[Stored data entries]
**********
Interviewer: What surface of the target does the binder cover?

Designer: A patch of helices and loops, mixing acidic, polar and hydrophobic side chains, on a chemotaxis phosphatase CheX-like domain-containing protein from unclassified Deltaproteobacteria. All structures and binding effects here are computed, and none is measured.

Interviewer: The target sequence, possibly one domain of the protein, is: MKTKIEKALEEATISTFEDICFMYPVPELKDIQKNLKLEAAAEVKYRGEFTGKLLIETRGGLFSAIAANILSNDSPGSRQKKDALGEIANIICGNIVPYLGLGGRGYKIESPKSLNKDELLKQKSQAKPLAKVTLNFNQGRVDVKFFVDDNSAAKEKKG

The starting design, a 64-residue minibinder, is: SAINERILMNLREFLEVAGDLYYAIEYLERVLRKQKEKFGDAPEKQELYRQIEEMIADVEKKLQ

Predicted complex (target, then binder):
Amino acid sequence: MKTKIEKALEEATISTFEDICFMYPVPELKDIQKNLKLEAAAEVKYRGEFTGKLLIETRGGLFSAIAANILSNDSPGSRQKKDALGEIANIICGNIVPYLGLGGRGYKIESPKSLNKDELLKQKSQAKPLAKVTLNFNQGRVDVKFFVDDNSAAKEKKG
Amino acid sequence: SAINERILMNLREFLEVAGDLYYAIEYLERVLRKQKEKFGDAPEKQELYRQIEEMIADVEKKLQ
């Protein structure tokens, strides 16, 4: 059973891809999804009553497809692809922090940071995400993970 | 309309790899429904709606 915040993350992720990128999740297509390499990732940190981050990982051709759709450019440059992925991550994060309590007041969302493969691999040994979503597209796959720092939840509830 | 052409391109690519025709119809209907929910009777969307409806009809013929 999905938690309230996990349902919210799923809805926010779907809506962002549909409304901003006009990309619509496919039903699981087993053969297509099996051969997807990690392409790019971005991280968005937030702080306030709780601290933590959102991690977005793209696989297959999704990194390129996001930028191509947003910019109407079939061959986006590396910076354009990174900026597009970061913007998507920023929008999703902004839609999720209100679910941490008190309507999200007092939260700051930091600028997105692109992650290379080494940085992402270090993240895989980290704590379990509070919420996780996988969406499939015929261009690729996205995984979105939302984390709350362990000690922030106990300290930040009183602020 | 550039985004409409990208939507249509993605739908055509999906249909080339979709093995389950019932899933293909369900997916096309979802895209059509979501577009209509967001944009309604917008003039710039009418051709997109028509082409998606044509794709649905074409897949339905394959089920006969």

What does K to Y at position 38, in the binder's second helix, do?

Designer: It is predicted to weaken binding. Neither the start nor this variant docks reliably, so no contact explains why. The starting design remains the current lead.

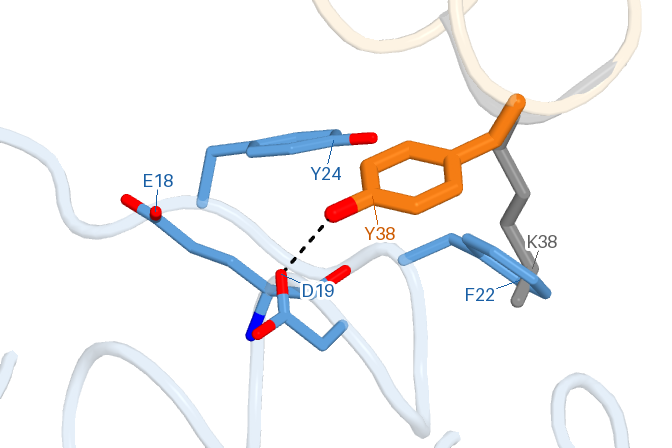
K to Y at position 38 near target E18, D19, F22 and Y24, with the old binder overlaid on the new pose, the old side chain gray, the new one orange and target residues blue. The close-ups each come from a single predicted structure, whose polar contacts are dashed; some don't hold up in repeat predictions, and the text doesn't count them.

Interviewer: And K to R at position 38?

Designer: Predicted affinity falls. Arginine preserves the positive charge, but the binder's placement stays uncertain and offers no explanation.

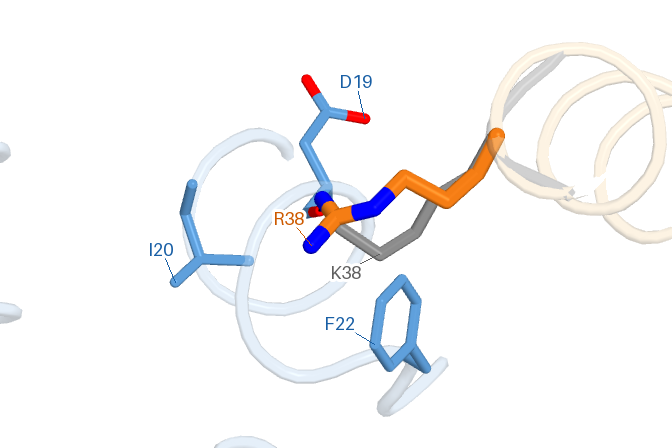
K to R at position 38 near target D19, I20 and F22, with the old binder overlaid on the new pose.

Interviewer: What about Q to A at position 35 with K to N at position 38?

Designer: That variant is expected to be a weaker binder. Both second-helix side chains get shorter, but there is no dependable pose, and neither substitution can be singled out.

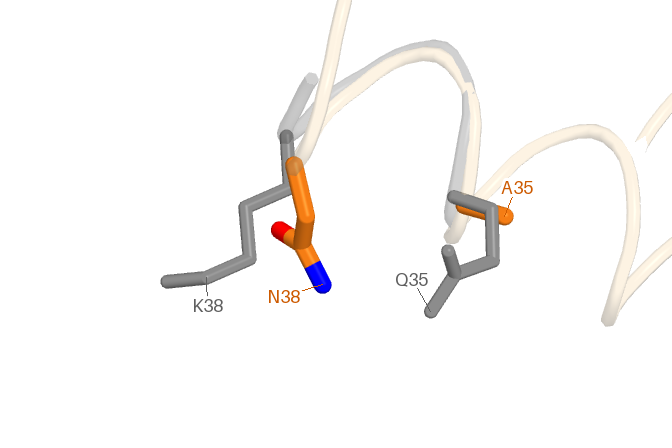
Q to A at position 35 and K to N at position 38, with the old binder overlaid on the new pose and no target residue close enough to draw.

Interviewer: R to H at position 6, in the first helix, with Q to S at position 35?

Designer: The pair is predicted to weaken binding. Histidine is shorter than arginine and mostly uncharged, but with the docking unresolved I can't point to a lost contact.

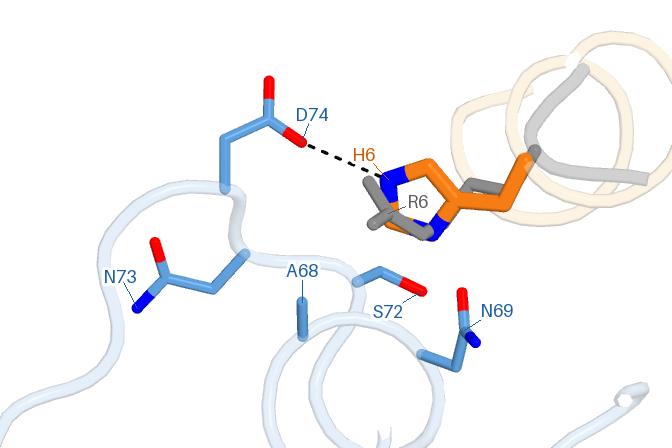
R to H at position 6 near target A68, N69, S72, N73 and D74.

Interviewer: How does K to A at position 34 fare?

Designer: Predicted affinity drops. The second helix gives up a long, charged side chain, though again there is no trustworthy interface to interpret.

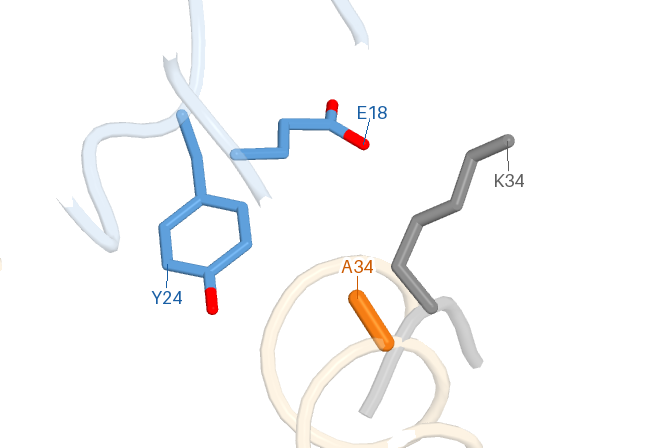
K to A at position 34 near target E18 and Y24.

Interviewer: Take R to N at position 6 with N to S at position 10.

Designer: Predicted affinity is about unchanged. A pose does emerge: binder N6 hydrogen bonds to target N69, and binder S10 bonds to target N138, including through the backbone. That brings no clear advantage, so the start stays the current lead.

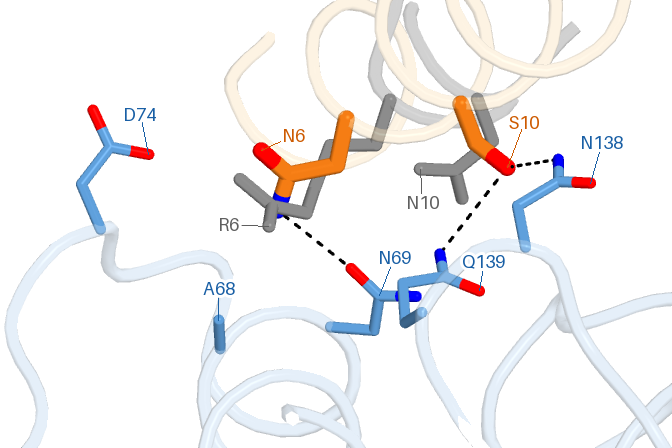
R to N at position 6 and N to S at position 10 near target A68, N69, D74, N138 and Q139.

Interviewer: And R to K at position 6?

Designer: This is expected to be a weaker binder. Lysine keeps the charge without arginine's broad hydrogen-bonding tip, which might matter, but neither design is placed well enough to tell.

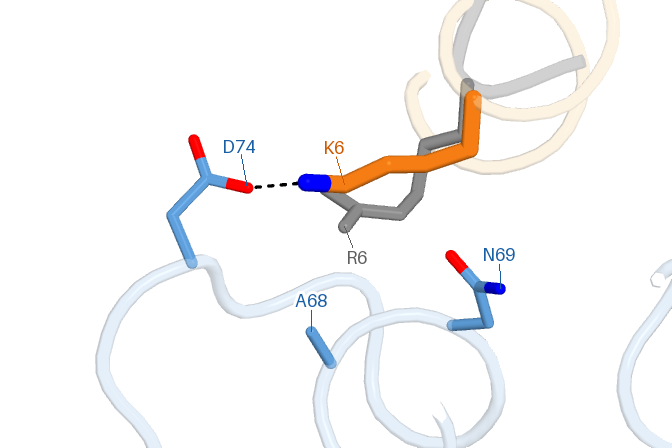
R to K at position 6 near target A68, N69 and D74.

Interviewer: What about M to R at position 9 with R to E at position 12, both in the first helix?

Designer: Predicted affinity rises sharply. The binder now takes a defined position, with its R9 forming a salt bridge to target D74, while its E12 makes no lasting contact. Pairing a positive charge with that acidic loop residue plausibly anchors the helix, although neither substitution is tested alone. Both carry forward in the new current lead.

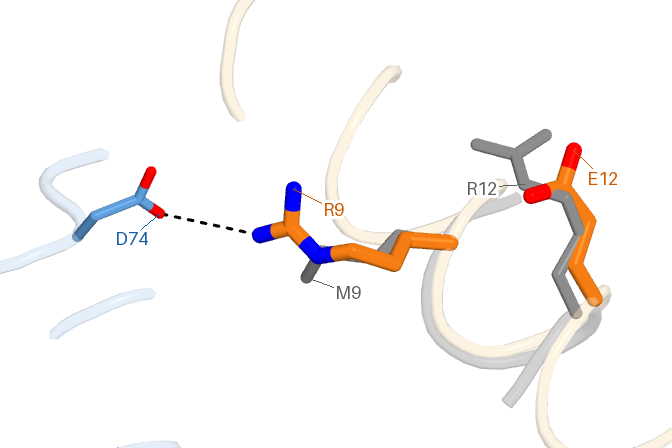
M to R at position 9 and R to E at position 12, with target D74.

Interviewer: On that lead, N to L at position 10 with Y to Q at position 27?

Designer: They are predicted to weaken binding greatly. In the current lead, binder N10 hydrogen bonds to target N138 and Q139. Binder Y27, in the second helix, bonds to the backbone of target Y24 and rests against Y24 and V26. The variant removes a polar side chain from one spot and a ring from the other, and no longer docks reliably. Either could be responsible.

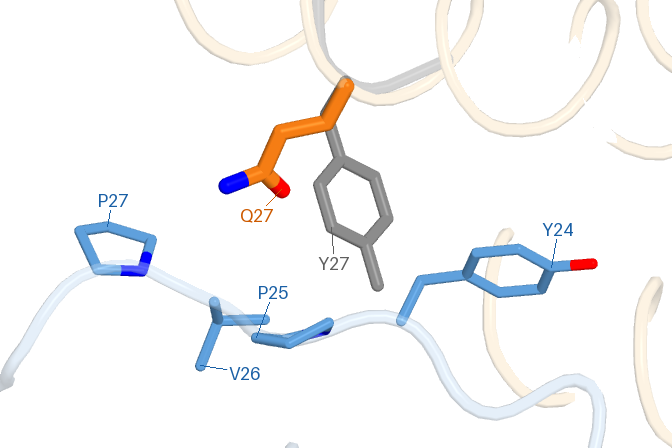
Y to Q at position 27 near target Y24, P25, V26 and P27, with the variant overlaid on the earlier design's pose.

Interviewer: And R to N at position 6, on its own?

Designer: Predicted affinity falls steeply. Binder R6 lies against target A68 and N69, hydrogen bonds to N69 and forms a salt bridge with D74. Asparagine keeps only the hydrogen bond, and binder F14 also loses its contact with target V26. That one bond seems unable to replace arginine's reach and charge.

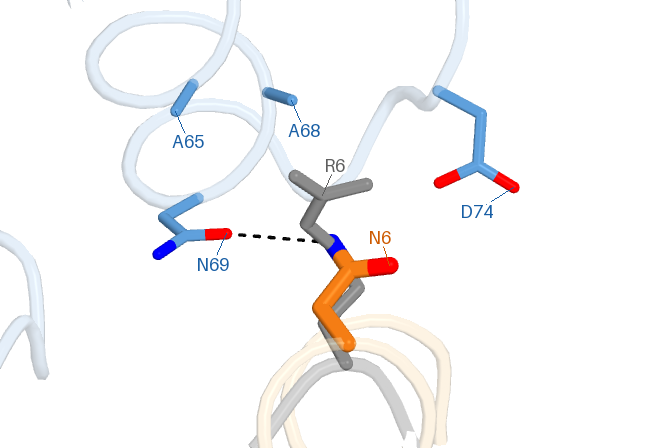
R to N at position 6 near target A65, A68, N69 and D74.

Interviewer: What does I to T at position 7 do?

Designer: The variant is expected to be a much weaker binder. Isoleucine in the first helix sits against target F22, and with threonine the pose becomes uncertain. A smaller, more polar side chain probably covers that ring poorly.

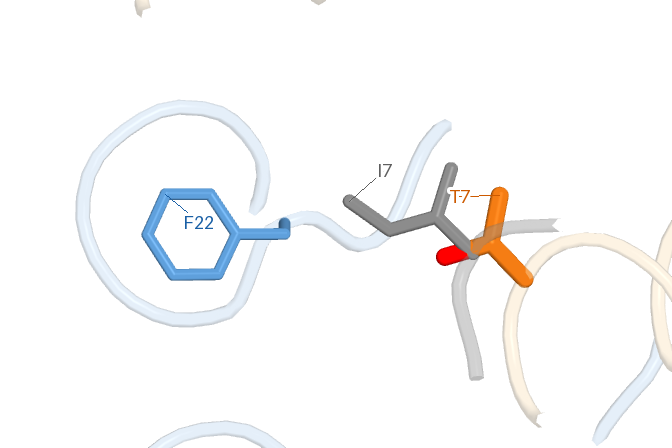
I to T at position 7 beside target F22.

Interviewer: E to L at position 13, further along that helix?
**********
▸ **What is expected**:
When the entries above show the word "Amino" in a line, copy that line out.

▸ **Task output**:
Amino acid sequence: MKTKIEKALEEATISTFEDICFMYPVPELKDIQKNLKLEAAAEVKYRGEFTGKLLIETRGGLFSAIAANILSNDSPGSRQKKDALGEIANIICGNIVPYLGLGGRGYKIESPKSLNKDELLKQKSQAKPLAKVTLNFNQGRVDVKFFVDDNSAAKEKKG
Amino acid sequence: SAINERILMNLREFLEVAGDLYYAIEYLERVLRKQKEKFGDAPEKQELYRQIEEMIADVEKKLQ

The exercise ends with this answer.